### What to work on
Nothing but the lines from the one containing "The target was dUTP" through the one containing "In silico complex, binder", both included, should be given again, each exactly as written below.

[Material to process]

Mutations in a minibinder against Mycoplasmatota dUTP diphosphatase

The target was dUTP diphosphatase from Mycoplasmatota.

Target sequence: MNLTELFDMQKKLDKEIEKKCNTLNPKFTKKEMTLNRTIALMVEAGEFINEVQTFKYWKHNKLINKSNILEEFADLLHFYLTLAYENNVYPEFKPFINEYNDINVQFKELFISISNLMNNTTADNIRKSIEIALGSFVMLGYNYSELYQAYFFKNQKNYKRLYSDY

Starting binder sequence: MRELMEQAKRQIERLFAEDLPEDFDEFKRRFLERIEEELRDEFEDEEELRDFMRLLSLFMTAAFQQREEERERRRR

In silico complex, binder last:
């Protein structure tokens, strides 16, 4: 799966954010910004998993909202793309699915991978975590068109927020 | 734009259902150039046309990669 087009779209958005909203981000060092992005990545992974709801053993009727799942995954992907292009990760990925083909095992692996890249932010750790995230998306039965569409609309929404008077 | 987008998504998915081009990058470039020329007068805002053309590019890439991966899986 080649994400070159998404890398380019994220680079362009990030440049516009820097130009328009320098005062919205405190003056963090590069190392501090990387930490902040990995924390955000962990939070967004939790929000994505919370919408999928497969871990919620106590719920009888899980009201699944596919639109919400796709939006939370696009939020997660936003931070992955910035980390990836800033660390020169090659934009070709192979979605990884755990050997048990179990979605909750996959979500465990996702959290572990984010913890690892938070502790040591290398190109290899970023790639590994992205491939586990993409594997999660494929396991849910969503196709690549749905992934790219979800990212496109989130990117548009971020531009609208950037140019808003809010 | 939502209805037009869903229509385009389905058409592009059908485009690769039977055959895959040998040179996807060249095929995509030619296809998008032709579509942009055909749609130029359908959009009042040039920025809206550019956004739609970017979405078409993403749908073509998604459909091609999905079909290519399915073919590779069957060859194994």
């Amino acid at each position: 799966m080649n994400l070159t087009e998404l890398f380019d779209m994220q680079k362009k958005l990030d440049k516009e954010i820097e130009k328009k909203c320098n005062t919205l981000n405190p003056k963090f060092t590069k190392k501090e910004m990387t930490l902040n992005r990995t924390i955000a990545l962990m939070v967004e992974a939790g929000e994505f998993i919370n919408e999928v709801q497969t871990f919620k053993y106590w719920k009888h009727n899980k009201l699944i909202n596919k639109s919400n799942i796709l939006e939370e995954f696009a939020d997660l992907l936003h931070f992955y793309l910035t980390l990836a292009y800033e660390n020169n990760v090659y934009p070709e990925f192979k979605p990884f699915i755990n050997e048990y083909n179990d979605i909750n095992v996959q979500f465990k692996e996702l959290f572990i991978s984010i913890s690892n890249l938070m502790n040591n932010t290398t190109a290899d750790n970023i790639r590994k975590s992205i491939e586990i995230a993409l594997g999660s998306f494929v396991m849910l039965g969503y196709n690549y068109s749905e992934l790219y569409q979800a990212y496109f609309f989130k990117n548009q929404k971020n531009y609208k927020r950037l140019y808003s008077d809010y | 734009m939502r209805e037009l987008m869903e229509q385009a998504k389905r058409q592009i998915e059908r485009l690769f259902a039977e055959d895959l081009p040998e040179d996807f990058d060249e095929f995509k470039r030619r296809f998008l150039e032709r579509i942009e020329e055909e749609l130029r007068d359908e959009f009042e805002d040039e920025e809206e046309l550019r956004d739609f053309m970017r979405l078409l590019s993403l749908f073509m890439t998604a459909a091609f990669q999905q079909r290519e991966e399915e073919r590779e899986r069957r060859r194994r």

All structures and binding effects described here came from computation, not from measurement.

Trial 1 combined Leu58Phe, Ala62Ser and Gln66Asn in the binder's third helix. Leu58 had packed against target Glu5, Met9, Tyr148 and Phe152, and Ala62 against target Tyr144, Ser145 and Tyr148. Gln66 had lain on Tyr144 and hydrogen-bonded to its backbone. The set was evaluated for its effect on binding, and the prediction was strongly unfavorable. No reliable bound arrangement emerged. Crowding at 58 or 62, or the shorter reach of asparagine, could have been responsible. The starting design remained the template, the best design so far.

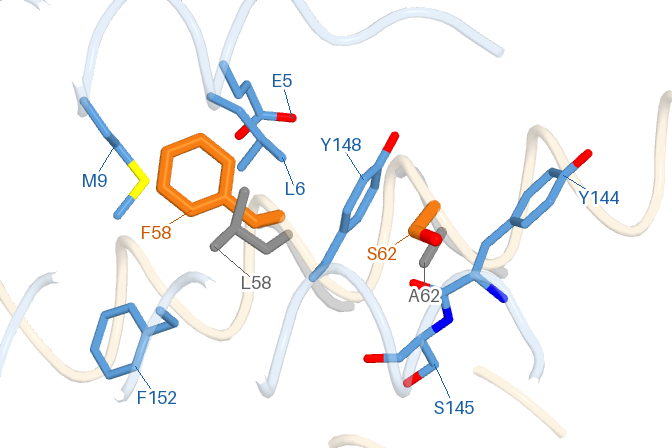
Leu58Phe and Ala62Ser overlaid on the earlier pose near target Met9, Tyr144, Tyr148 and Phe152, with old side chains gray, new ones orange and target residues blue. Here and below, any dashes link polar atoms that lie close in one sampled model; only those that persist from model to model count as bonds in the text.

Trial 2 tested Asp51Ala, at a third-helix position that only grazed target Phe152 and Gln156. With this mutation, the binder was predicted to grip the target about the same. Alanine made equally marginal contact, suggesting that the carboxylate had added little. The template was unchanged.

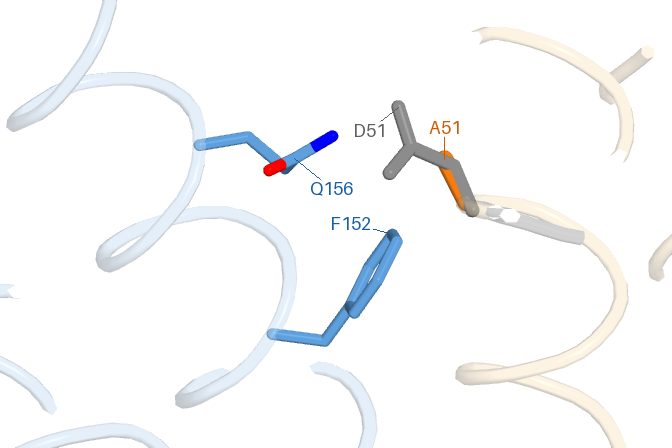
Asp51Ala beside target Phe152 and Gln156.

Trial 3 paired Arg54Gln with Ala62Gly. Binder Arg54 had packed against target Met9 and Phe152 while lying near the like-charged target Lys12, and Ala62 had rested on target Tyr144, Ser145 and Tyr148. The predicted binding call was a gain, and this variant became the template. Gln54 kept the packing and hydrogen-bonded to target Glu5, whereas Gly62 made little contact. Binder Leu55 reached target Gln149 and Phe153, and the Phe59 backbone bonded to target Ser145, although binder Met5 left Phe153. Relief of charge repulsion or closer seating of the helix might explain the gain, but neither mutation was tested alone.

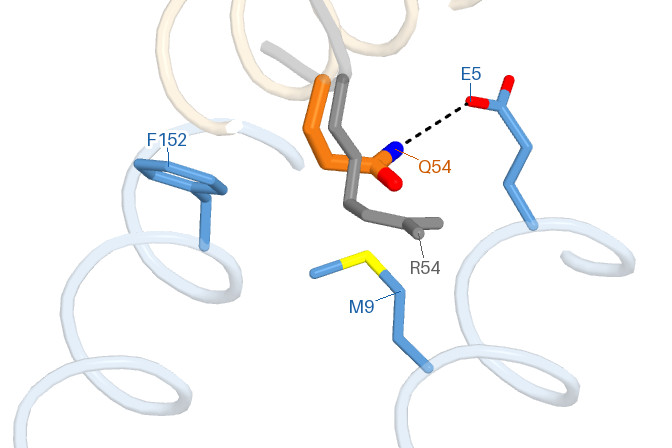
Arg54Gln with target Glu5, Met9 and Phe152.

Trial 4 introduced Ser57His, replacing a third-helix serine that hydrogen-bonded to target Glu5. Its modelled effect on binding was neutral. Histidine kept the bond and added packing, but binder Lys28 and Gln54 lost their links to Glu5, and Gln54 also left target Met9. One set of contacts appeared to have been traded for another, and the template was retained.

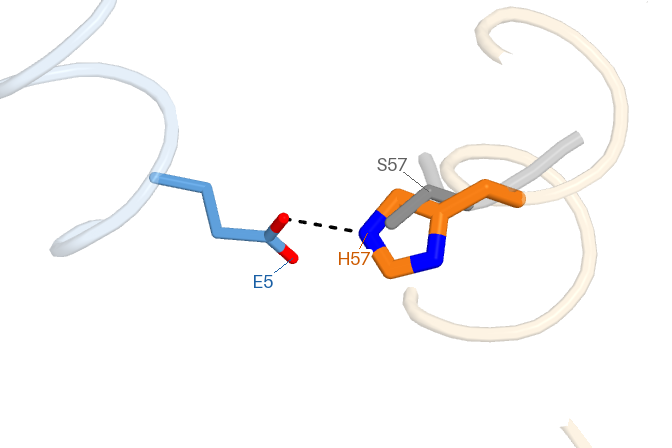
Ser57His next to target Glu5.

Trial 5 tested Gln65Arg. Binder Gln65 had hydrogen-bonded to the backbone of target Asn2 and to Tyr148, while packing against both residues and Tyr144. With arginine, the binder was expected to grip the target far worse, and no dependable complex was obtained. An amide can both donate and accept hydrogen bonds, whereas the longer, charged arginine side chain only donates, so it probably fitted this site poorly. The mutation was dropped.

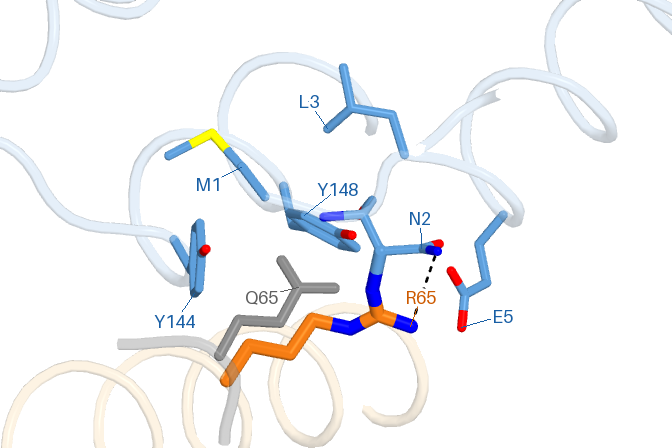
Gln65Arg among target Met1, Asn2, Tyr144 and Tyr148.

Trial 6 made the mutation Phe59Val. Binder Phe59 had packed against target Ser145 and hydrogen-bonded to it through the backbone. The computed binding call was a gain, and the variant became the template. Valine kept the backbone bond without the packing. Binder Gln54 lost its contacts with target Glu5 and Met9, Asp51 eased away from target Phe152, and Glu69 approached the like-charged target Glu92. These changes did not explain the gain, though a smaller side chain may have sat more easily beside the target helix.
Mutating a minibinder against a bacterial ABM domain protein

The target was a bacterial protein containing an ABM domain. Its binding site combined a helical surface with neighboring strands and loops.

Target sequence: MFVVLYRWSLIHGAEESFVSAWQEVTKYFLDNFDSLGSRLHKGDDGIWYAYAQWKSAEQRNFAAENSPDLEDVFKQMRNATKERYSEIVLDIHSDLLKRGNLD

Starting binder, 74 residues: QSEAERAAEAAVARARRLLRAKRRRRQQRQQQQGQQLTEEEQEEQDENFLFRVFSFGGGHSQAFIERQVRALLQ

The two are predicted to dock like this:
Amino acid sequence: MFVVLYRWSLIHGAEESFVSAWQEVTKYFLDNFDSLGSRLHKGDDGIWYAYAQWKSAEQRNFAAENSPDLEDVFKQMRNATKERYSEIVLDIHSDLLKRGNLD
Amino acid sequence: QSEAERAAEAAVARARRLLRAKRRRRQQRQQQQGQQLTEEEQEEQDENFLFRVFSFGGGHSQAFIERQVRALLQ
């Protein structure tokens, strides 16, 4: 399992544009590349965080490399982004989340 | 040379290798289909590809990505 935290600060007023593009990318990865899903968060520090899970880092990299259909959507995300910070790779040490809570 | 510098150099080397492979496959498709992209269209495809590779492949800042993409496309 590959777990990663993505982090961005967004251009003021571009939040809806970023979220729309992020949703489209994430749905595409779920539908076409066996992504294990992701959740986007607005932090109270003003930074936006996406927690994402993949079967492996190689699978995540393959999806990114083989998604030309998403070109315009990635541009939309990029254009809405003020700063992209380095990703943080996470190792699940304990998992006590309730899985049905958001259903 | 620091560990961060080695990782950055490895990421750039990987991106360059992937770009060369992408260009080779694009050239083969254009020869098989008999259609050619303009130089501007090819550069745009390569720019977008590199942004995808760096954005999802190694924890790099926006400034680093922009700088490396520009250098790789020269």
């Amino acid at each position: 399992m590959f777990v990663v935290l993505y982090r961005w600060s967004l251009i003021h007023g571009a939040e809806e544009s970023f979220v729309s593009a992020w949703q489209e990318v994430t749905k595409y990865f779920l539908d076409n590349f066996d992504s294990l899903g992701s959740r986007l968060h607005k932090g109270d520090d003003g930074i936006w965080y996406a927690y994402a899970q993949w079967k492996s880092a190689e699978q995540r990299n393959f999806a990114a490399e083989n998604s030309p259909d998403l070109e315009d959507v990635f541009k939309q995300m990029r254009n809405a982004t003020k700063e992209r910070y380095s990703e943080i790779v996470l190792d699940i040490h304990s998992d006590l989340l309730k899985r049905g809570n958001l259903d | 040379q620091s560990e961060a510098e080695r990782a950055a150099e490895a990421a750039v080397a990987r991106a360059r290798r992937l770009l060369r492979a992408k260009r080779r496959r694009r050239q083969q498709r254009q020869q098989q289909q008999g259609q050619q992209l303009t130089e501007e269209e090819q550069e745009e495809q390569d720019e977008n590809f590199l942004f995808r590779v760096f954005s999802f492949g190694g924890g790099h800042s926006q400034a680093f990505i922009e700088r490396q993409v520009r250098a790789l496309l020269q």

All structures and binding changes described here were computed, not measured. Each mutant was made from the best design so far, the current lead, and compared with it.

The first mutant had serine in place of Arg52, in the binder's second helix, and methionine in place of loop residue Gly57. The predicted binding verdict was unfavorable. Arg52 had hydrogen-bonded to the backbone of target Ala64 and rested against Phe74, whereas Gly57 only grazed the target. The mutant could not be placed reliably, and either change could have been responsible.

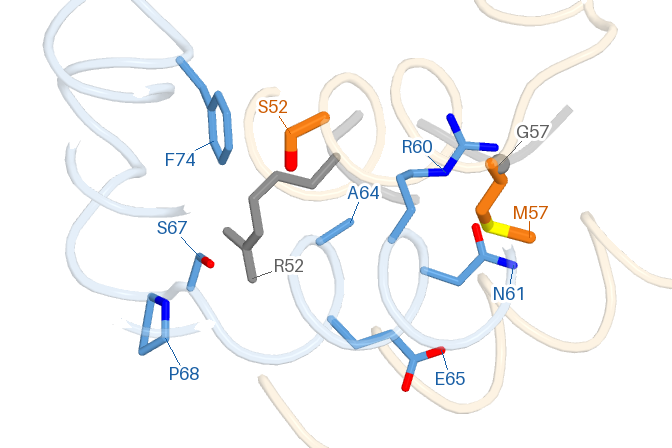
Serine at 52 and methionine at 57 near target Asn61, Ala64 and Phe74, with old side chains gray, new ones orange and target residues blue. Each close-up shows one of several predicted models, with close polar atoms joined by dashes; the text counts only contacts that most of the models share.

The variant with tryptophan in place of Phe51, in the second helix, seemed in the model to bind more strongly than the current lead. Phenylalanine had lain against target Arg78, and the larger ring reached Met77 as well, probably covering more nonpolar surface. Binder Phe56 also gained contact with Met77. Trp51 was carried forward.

[/Material to process]

### Answer section
The target was dUTP diphosphatase from Mycoplasmatota.

Target sequence: MNLTELFDMQKKLDKEIEKKCNTLNPKFTKKEMTLNRTIALMVEAGEFINEVQTFKYWKHNKLINKSNILEEFADLLHFYLTLAYENNVYPEFKPFINEYNDINVQFKELFISISNLMNNTTADNIRKSIEIALGSFVMLGYNYSELYQAYFFKNQKNYKRLYSDY

Starting binder sequence: MRELMEQAKRQIERLFAEDLPEDFDEFKRRFLERIEEELRDEFEDEEELRDFMRLLSLFMTAAFQQREEERERRRR

In silico complex, binder last:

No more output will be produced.